My boys are now 11 and 13. A year ago we used to do lovely things together like pub walks at the weekend or going pumpkin picking. I loved hanging out with the kids! Suddenly all they want to do is play sports, hang out with their friends or play computer games. Any suggestion of family time now elicits eye rolls from the eldest. I feel like I’m walking on eggshells around him a the time. But they aren’t old enough not to need us…as a taxi service and a food servers. So we also never really get to do anything of our own either. They aren't quite old enough or mature enough to be left on their own for long periods (we live in the Home Counties and a night out often means trekking into London and being quite late back). My eldest probably would be but his brother won’t do anything he says so no way can I leave him in charge. So get to go out. But they feel they are too old for babysitters and they’re probably right. Most evenings involve driving one of the other to a club or sports and leave no time for my own hobbies. Though if I’m honest, I’m not even sure what my hobbies are anymore anyway- I’ll probably have to reinvent myself having given up most stuff I used to enjoy to make time for the kids when they were younger. We used to love holidays but now I’m dreading spending that much time with the surly eye rolling teenager if I’m honest. And being perimenopausal I’m feeling so emotional, and it’s definitely making me nostalgic for having little ones who I was so close to and who wanted cuddles all the time, as I never seem to get any affection from either of them all of a sudden. It just all feels so thankless.

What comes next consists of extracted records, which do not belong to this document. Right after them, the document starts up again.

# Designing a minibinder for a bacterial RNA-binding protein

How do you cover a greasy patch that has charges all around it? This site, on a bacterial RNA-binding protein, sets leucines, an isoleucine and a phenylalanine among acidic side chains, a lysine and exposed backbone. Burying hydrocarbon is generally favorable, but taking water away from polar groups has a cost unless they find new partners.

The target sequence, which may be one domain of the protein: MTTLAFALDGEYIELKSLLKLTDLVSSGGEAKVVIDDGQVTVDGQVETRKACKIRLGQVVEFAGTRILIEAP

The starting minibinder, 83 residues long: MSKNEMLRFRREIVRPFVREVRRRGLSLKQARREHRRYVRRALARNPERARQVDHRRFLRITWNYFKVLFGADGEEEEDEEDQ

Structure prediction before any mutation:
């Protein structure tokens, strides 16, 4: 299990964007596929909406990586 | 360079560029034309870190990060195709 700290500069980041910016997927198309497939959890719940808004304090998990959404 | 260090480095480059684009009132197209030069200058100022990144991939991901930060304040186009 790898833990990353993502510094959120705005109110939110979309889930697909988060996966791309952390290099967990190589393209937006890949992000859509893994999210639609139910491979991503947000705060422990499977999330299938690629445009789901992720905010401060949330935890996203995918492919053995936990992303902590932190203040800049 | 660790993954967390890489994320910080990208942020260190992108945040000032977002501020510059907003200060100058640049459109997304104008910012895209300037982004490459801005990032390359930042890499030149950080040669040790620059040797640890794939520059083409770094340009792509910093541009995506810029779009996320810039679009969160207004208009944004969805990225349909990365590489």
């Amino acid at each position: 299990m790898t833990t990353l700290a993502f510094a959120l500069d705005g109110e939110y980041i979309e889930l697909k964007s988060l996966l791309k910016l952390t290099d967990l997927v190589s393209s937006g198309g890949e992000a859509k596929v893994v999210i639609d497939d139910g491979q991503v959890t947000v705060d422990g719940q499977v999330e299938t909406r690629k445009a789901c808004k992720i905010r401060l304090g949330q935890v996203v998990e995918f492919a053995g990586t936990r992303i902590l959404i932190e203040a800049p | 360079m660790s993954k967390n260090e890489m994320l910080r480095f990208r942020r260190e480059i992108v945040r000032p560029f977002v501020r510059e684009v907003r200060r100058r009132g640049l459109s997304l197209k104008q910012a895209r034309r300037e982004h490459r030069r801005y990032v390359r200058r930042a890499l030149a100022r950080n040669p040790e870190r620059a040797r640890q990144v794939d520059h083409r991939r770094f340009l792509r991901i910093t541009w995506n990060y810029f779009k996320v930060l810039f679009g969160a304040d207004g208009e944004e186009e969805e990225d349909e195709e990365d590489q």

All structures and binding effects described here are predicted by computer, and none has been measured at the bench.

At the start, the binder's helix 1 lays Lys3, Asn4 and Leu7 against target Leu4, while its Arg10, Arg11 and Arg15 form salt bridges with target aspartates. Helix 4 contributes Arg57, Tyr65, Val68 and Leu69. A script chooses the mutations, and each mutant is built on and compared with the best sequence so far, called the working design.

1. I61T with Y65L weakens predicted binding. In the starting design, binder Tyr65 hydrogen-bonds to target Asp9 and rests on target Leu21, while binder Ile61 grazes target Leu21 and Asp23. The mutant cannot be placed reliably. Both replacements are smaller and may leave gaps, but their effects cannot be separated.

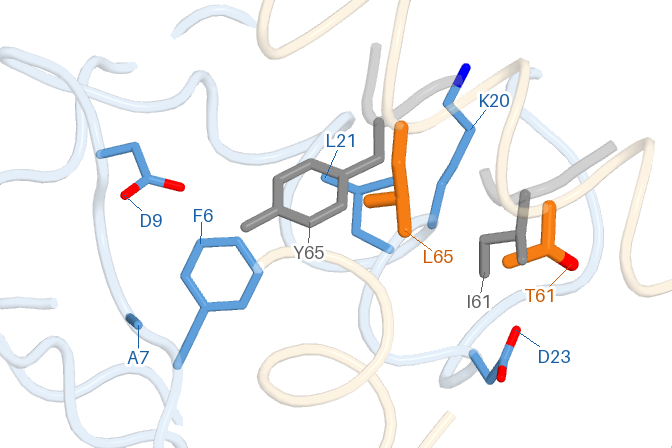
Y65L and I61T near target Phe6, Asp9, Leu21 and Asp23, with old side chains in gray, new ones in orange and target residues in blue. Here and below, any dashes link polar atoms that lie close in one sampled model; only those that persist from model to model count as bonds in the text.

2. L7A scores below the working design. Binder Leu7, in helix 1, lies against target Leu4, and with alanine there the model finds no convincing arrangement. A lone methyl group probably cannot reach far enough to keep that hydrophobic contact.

If i’m honest I’m also quite bored - something about having them hanging round the house staring at screens makes me feel so restless, and as I work from home and the boys are at private school and have VERY long holidays, that restlessness is slightly affecting my work as well.
I know, we’ll come out the other side and all that but just right now I feel really fed up with it all and sad we’ll never have that lovely family time back again. It just feels so thankless and unrewarding. Sorry, moan moan I know, but I just needed to get it off my chest!